Anyone working in a restaurant expecting a tip for bare minimum service has my pity, but not my money. You get my money by doing a good job.
It's a tip, it's supposed to reflect how well you were treated.
That may be how the practice started, but that's no longer how it works. I mean, you can clearly tip however little or much you'd like, but, culturally, the tip is nothing more than a formality. And like any formality, you're free to ignore it, but you should be aware that that's what you're doing.
The idea of a tip is to compensate service based on quality. If that's not the goal, then the cost should just be integrated into the price of the meal. Since it's not, that means tipping should be reserved for compensating service based on quality. Restaurants are free to set service fees (and many do, "A fee of 18% will be imposed upon parties of 10 or more"), but a tip is still a tip.
You give me poor service, you get a poor or nonexistent tip. If the server doesn't like that, then they should provide better service. If the restaurant doesn't like paying their staff to make up the difference between what their wages and minimum wage, they're free to take action against that server (from more training to just firing them). That's the behavior that tips are meant to encourage. Either you're a good server and you make more than minimum wage, or you're a poor server and you don't have a job anymore. That's how the entire economy works.
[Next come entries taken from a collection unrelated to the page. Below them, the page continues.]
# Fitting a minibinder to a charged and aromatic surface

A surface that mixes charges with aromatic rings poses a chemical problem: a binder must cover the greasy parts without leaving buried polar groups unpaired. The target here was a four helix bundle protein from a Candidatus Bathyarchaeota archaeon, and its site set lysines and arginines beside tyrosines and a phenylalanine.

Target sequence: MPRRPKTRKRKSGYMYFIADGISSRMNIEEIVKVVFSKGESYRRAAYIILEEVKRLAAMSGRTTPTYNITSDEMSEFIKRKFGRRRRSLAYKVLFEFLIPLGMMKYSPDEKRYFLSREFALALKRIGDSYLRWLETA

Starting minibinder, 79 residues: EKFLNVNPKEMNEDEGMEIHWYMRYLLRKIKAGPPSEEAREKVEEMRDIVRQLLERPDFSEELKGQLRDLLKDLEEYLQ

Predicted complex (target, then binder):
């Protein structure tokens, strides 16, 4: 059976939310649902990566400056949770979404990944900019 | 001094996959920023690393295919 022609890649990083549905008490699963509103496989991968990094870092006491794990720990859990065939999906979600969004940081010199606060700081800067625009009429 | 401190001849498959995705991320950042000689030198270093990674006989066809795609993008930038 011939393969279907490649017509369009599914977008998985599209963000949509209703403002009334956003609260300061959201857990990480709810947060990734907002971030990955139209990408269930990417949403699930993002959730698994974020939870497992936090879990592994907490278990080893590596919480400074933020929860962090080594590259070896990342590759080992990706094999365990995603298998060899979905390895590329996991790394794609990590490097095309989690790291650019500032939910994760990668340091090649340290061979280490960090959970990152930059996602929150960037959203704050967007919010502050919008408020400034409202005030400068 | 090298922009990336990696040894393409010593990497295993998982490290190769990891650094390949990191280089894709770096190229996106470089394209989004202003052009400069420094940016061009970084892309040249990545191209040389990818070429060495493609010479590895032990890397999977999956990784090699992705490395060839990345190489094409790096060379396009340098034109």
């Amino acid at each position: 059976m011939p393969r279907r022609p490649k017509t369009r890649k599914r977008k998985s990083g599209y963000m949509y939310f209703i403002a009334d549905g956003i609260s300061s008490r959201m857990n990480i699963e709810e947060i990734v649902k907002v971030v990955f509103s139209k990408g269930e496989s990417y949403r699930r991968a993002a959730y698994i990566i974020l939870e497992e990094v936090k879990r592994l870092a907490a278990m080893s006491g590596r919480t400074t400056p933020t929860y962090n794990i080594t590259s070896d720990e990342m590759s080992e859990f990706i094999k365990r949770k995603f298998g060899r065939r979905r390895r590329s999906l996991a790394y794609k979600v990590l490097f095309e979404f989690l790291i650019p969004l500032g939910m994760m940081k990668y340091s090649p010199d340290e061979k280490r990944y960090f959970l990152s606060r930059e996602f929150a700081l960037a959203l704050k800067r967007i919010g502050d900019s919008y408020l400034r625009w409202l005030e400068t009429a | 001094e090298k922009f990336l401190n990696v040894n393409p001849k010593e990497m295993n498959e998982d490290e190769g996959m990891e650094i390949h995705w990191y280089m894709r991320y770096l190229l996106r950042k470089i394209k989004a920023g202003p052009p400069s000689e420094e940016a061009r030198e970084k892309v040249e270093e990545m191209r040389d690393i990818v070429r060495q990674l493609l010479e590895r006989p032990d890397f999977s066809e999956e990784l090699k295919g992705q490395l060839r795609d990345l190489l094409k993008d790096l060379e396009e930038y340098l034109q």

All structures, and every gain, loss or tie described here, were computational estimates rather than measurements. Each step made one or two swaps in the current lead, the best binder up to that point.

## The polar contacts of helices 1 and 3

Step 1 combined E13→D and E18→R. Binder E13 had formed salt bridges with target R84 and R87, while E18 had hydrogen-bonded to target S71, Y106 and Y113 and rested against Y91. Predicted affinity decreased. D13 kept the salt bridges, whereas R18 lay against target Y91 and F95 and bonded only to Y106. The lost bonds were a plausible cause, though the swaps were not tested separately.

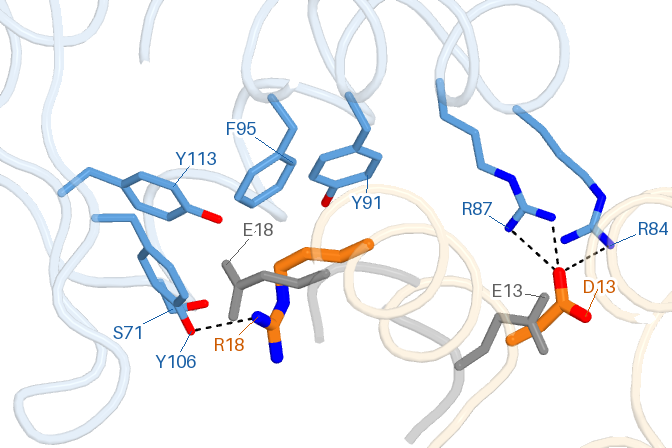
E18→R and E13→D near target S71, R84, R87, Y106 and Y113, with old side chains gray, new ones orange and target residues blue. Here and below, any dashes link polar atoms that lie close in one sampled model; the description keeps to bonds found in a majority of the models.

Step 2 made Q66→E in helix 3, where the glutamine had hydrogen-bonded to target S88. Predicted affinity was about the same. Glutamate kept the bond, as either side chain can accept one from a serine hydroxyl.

At any rate, a tip is not a formality. If people are treating it as such, I have a problem with that. Either do away with tips and pay the staff what they're worth or make tips based on quality of service.
Of course and I said as much. Whether or not to shake the hand of someone you meet is also up to the hand-shaker, but, again, you should just be aware that declining to do so bucks convention. You're talking about what you think tipping should be; I'm talking about what it is.
Where are you that workers have to pay a sales tax on their tips?
On the question of USA-ian innumeracy, I noticed recently that a
Darden restaurant had provided some pre-calculated tip amounts on
the bill (just displayed, not added to the total). The tip levels
were 15, 18, and 20% - and they were calculated from the pre-tax total.
Convenience, good or bad customer relations, good or bad staff
support, slightly more useful than some toll-free survey number, or
sign of the coming info-pocalypse due to lack of STEM students?
I've taken to tipping 18%, and the process I use to calculate that mentally starts with what you mentioned, but with one more step:
Divide by 10 for 10%; double that number for 20%. Take 10% away from that number to get 18%.
E.g.
100 check
move the decimal => 10
double that => 20
move the decimal => 2
subtract previous value from the one before (thus 90% of 20%, or 18%) => 18
This feels like a good mental math exercise to me on a 4- or 5-digit number since it requires a couple of values to be remembered while you're calculating. Gotta stay sharp!
Do you eat out enough that tipping is a significant expense? I just estimate 20% and round to the next dollar, $0.40 isn't going to bleed me dry and most servers make crap anyway.
The thing which sticks with me most is, in a note about US tipping culture (an utterly foreign concept in Japan), the line "Many Americans may require a calculator to determine what 20% of $18 is. It is unwise to offer to assist."